Proving Closest Point on Circle to (3,4): Calculus Solution

[science.girl]

Homework Statement

Show that the point (3/5, 4/5) is the closest point on the circle x$$^{2}$$ + y$$^{2}$$ = 1 to the point (3, 4).

Homework Equations

N/A

The Attempt at a Solution

The only equation that comes to mind is the distance formula... but I don't know what I would show with that. I know the solution deals with calculus, I just don't know what concepts to apply.

 

[JG89]

Why don't you write down the distance formula for any point on the circle to the point (3,4), and show that the minimum occurs at the point (3/5, 4/5)?

 

[science.girl]

Why don't you write down the distance formula for any point on the circle to the point (3,4), and show that the minimum occurs at the point (3/5, 4/5)?

Ah, that makes sense. One question, though... do I have to solve the original equation for x₁ and y₁ before substituting into the distance equation? (I just don't see how you set up the circle equation and various points via the distance equation.) From there, though, I know how to find the minimum.

 

[HallsofIvy]

You don't have to solve for y- you can use "inplicit differentiation". But you don't have to differentiate at all:

One crucial point about "min distance" is that the line from a point to a curve that is of minimum distance is perpendicular to the (tangent to the) curve. And, since this is a circle, a tangent is always perpendicular to the radius.
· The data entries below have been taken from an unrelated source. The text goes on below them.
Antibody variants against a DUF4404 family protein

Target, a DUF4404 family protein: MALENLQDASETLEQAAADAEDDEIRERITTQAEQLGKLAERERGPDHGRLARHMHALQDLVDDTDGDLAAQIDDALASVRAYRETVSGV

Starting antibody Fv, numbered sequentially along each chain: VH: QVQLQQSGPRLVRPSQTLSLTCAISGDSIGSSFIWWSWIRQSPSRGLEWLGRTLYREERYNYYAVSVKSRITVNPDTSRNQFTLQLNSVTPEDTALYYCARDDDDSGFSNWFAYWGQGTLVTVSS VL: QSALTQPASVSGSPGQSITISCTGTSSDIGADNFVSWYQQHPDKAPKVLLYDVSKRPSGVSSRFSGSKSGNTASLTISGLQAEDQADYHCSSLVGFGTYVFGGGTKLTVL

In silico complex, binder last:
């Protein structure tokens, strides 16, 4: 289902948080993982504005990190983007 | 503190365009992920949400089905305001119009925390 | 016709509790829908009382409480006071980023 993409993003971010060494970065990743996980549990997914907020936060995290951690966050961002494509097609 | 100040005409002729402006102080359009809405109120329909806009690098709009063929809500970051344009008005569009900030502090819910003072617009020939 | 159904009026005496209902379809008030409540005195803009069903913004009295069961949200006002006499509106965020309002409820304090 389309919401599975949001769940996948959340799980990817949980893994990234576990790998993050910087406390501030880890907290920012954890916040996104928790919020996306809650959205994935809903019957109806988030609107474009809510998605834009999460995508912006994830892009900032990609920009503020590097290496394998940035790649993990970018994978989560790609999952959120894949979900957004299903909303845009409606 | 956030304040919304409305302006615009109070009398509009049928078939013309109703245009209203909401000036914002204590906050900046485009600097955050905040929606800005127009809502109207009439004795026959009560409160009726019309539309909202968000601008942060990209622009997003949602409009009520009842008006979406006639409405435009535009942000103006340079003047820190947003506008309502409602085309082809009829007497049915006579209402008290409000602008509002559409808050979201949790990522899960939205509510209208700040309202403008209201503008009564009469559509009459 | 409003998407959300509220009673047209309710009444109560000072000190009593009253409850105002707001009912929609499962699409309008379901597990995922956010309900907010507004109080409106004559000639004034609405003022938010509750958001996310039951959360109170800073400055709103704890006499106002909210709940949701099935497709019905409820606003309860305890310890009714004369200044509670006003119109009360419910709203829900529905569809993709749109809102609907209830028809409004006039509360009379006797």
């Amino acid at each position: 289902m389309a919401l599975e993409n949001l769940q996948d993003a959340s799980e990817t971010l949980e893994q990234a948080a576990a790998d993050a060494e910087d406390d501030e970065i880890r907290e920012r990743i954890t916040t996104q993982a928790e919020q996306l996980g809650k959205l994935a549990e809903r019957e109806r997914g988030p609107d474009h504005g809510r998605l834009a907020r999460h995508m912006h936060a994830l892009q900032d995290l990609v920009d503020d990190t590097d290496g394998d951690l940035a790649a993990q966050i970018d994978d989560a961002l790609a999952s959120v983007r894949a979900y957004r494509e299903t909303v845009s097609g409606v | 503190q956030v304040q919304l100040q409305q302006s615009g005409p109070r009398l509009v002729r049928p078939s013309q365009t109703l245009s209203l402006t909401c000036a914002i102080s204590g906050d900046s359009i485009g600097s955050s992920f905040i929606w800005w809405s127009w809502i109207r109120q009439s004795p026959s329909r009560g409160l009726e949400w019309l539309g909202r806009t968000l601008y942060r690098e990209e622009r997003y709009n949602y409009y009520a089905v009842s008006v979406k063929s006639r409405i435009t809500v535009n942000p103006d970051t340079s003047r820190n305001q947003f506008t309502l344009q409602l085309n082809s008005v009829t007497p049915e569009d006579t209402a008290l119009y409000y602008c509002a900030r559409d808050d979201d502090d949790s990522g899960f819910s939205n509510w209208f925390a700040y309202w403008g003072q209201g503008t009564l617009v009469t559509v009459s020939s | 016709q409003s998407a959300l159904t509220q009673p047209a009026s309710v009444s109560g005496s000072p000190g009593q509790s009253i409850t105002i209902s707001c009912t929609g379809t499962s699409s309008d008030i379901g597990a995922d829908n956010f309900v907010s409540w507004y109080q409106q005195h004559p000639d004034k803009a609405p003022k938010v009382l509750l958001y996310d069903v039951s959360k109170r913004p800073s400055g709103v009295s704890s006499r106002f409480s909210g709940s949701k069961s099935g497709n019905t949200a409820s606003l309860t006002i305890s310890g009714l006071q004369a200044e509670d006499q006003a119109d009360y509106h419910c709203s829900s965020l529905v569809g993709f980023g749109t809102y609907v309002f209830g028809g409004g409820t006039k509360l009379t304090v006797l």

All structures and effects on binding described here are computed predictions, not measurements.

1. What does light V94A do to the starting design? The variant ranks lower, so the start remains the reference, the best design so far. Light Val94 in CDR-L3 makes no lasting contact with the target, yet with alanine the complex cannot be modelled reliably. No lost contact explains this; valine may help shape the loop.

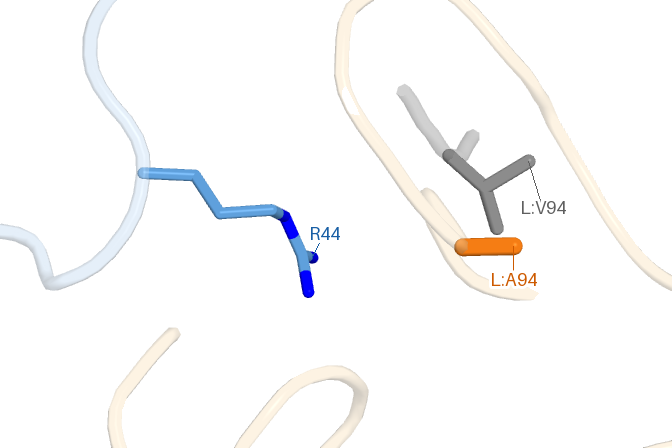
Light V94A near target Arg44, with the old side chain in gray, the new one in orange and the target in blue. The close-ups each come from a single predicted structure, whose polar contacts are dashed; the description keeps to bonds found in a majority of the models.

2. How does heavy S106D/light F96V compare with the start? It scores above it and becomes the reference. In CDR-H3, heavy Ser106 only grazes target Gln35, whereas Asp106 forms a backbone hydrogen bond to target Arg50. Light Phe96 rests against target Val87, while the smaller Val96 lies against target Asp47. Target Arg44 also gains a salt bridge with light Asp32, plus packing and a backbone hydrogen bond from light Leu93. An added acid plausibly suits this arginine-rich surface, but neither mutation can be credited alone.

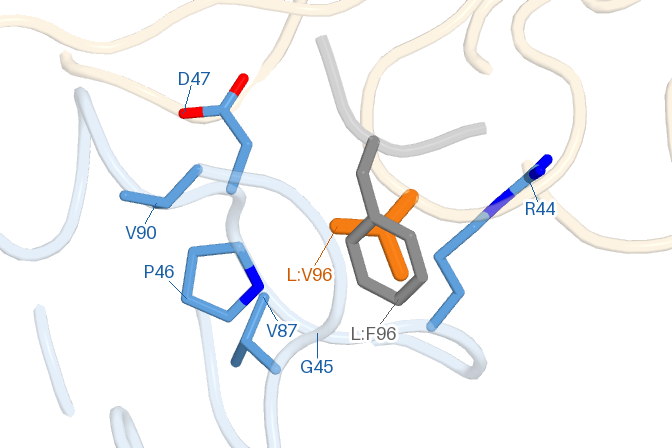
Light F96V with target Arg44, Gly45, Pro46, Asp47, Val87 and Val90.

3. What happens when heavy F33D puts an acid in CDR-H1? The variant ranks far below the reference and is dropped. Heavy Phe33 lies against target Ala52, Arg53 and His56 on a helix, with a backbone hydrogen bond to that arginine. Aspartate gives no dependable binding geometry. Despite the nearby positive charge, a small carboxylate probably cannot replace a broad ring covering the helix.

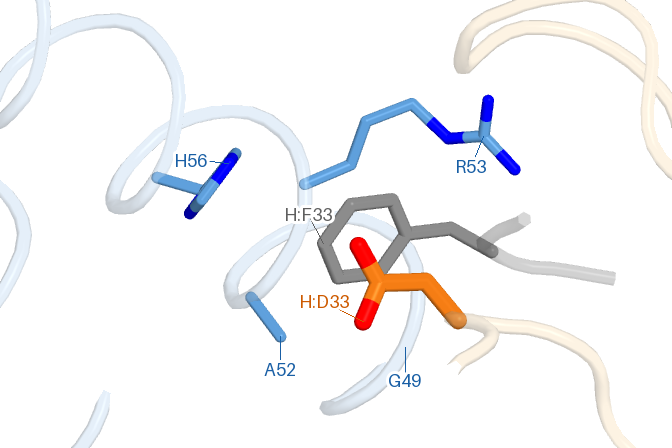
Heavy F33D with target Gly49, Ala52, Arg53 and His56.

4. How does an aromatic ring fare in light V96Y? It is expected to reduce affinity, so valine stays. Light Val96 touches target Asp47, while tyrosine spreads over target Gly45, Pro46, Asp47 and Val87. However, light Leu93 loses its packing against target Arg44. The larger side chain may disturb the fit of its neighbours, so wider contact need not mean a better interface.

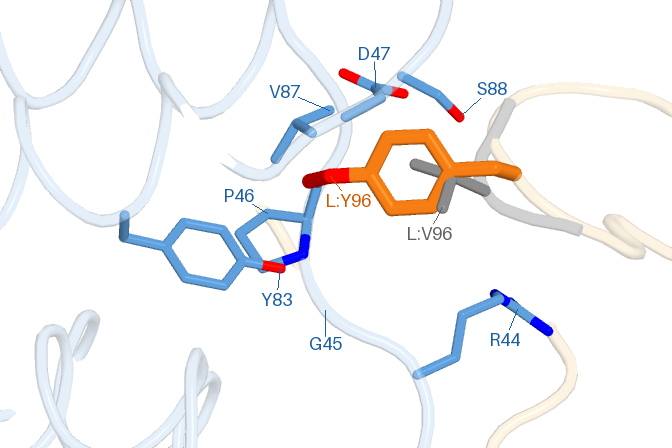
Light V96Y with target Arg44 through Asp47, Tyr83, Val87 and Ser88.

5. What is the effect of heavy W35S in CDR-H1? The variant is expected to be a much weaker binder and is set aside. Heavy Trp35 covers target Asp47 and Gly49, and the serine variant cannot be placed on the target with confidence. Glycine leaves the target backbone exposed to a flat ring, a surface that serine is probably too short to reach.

The minimum distance from a point to a circle is always measured along the extended radius of the circle.

Since a radius goes through the center, what is the equation of the line through the center of this circle and (3,4)? where does that line intersect the circle? (There will be two points where that line intersects the circle, of course, but one is obviously "nearest", the other "farthest" from the point.)